Enquête des autorités américaines

La discrétion d'Apple sur l'état de santé de son légendaire maître à penser suscite la controverse. Il a été rapporté dans les médias que la police des marchés financiers, la Securities and Exchange Commission, enquête afin de déterminer si la société de Cupertino, en Californie, a failli à ses obligations de divulgation, comme le pense l'investisseur Warren Buffett, qui s'en est ouvert à CNBC.

M. Buffett a dit que s'il devait lui-même subir une importante opération chirurgicale, les actionnaires de sa société Berkshire Hathaway devraient le savoir, au même titre que les actionnaires de General Electric devraient être mis au courant si Jeff Immelt passait sous le bistouri.

De là à exiger l'adoption par les autorités boursières de nouvelles règles contraignant les sociétés à dévoiler l'état de santé de leur pdg, il y a un pas que refuse de franchir Toby Heaps, éditeur en chef de Corporate Knights, une publication spécialisée en responsabilité sociale des entreprises.

" L'occasion est donnée aux grandes entreprises et même aux autorités boursières d'amorcer une réflexion sur l'étendue des renseignements à divulguer portant sur la santé des membres de la haute direction quand celle-ci influe sur leur capacité à effectuer le travail qu'on attend d'eux ", dit M. Heaps.

Pour sa part, Olivier Gamache, pdg du Groupe Investissement responsable, préfère savoir si la société a élaboré un plan de relève ou de transition en cas de départ ou d'incapacité de son pdg.

" Le conseil d'administration a une responsabilité de s'assurer de gérer les risques et d'avoir une personne capable de gérer l'entreprise au quotidien. On peut le sanctionner pour son défaut à présenter un plan de succession ou de transition ", dit-il.
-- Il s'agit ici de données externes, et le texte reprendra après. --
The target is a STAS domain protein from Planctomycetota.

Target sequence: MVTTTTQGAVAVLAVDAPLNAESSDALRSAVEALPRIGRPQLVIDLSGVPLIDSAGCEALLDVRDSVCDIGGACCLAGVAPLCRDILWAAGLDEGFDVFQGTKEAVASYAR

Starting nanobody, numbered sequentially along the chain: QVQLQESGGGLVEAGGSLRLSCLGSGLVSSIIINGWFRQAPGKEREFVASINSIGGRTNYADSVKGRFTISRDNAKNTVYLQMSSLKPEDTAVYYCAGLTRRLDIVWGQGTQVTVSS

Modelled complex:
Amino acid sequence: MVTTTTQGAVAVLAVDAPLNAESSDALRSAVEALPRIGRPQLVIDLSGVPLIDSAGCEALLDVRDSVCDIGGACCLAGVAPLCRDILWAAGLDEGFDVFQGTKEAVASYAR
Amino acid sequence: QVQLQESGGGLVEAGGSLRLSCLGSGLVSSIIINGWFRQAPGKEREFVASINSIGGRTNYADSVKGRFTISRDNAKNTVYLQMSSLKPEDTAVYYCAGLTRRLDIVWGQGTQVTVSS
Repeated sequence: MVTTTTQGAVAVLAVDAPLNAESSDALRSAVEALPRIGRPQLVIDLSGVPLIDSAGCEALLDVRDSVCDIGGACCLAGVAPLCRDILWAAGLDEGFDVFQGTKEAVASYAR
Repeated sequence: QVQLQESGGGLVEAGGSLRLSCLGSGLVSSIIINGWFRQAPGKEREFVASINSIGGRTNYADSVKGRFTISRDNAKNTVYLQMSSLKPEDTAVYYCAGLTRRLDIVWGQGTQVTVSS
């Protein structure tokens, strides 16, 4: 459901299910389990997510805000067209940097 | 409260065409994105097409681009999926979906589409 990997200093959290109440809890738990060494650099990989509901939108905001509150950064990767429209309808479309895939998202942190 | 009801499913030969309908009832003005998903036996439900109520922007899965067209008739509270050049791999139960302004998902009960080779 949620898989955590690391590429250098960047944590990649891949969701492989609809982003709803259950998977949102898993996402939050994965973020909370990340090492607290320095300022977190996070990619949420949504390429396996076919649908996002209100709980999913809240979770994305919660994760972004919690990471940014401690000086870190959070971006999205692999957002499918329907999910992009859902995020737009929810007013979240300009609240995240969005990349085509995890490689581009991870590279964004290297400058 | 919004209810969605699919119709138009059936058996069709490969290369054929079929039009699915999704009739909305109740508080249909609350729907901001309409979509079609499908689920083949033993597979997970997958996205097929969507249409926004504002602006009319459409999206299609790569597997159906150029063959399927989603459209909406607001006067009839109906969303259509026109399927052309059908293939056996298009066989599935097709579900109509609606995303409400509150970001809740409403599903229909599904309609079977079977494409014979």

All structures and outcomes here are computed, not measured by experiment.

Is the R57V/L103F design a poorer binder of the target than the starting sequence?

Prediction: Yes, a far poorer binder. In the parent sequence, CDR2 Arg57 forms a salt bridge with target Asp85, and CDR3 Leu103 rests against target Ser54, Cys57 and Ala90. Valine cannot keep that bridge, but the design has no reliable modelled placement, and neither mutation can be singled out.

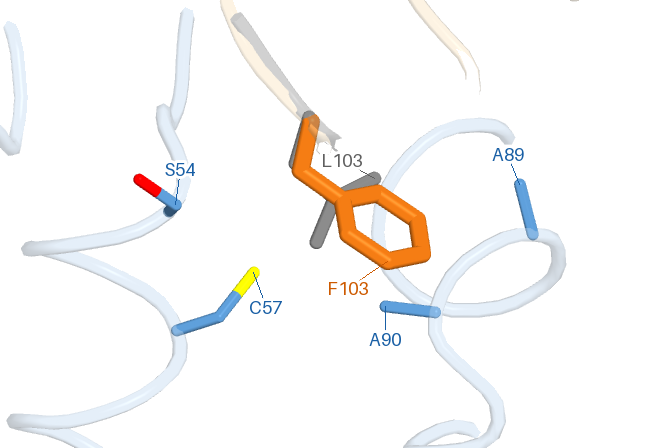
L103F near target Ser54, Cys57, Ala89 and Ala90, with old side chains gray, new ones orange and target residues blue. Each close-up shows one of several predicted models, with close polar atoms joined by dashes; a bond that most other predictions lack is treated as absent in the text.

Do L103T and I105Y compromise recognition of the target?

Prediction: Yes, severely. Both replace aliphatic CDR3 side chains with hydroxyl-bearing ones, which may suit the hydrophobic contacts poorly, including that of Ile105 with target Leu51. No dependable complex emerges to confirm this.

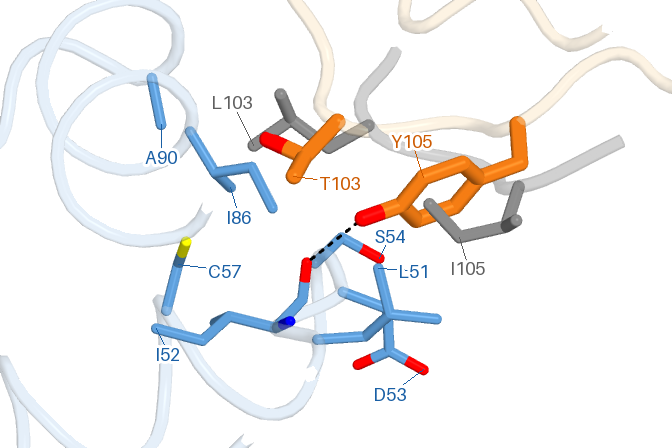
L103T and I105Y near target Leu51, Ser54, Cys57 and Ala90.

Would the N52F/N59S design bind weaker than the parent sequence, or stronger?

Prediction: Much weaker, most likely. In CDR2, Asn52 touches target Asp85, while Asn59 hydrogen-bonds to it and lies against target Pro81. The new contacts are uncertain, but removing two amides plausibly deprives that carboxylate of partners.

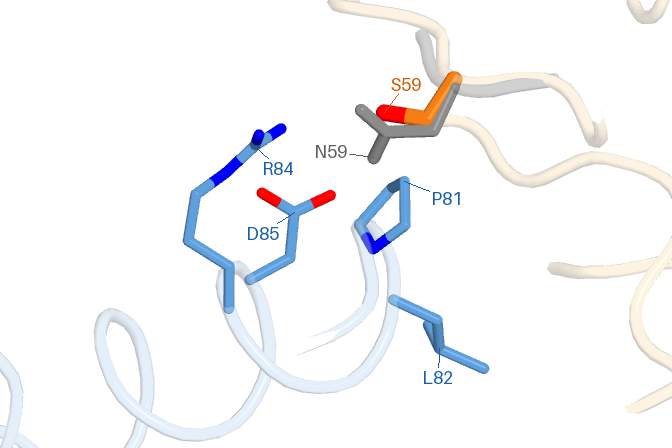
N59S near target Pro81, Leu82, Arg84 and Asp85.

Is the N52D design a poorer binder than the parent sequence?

Pour M. Gamache, la divulgation de l'état de santé au quotidien du patron n'a pas de valeur ajoutée, en plus d'enfreindre le droit à la vie privée. Sur cet aspect, Toby Heaps souligne que les entreprises justifient souvent la rémunération qu'elles versent à leur pdg par le fait que ceux-ci sont irremplaçables. En vertu de ce même principe, les entreprises devraient n'avoir aucun scrupule à divulguer l'état de santé de leur dirigeant.

L'influence de Steve Jobs au sein d'Apple reste toutefois un cas d'espèce. John Coffee, professeur de droit à l'Université Columbia, a dit à l'hebdomadaire économique BusinessWeek qu'il faut remonter aux dernières années de la vie de Walt Disney, dans les années 1950, pour trouver un cas comparable.

Cofondateur d'Apple en 1976 avec Steve Wozniak, M. Jobs quitte l'entreprise en 1985 pour y revenir en 1996. À son retour, l'entreprise n'est plus que l'ombre d'elle-même et l'action vaut environ 4 $ US. Elle vaut aujourd'hui plus de 142 $.

Des règles différentes au Canada

Ce caractère exceptionnel fait en sorte qu'il est difficile d'en tirer des conclusions, d'autant que les règles de divulgation au Canada diffèrent de celles aux États-Unis.

" Au Canada, il y a un test objectif de divulgation. Un changement dans l'activité, l'exploitation ou le capital d'un émetteur qui, croit-on, aurait un impact important sur le cours des actions doit être divulgué ", explique Me Gilles Leclerc, associé principal chez Fasken Martineau et spécialiste du droit des affaires.

L'avocat ne voit guère d'exemples canadiens comparables, sinon Guy Laliberté au Cirque du Soleil, mais sa société n'est pas inscrite en Bourse.

Aux États-Unis, une société doit publier toute information significative ou nécessaire à l'investisseur pour faire un choix éclairé quant à l'achat ou à la vente du titre.

( REPÈRES )

L'état de santé de Steve Jobs défraie les manchettes depuis 2004, lorsqu'il a été traité contre une rare forme de cancer du pancréas. Le 5 janver 2009, Apple publiait un communiqué dans lequel M. Jobs attribuait sa perte de poids à un simple déséquilibre hormonal avant d'annoncer une semaine plus tard son départ en congé de maladie pour les six prochains mois.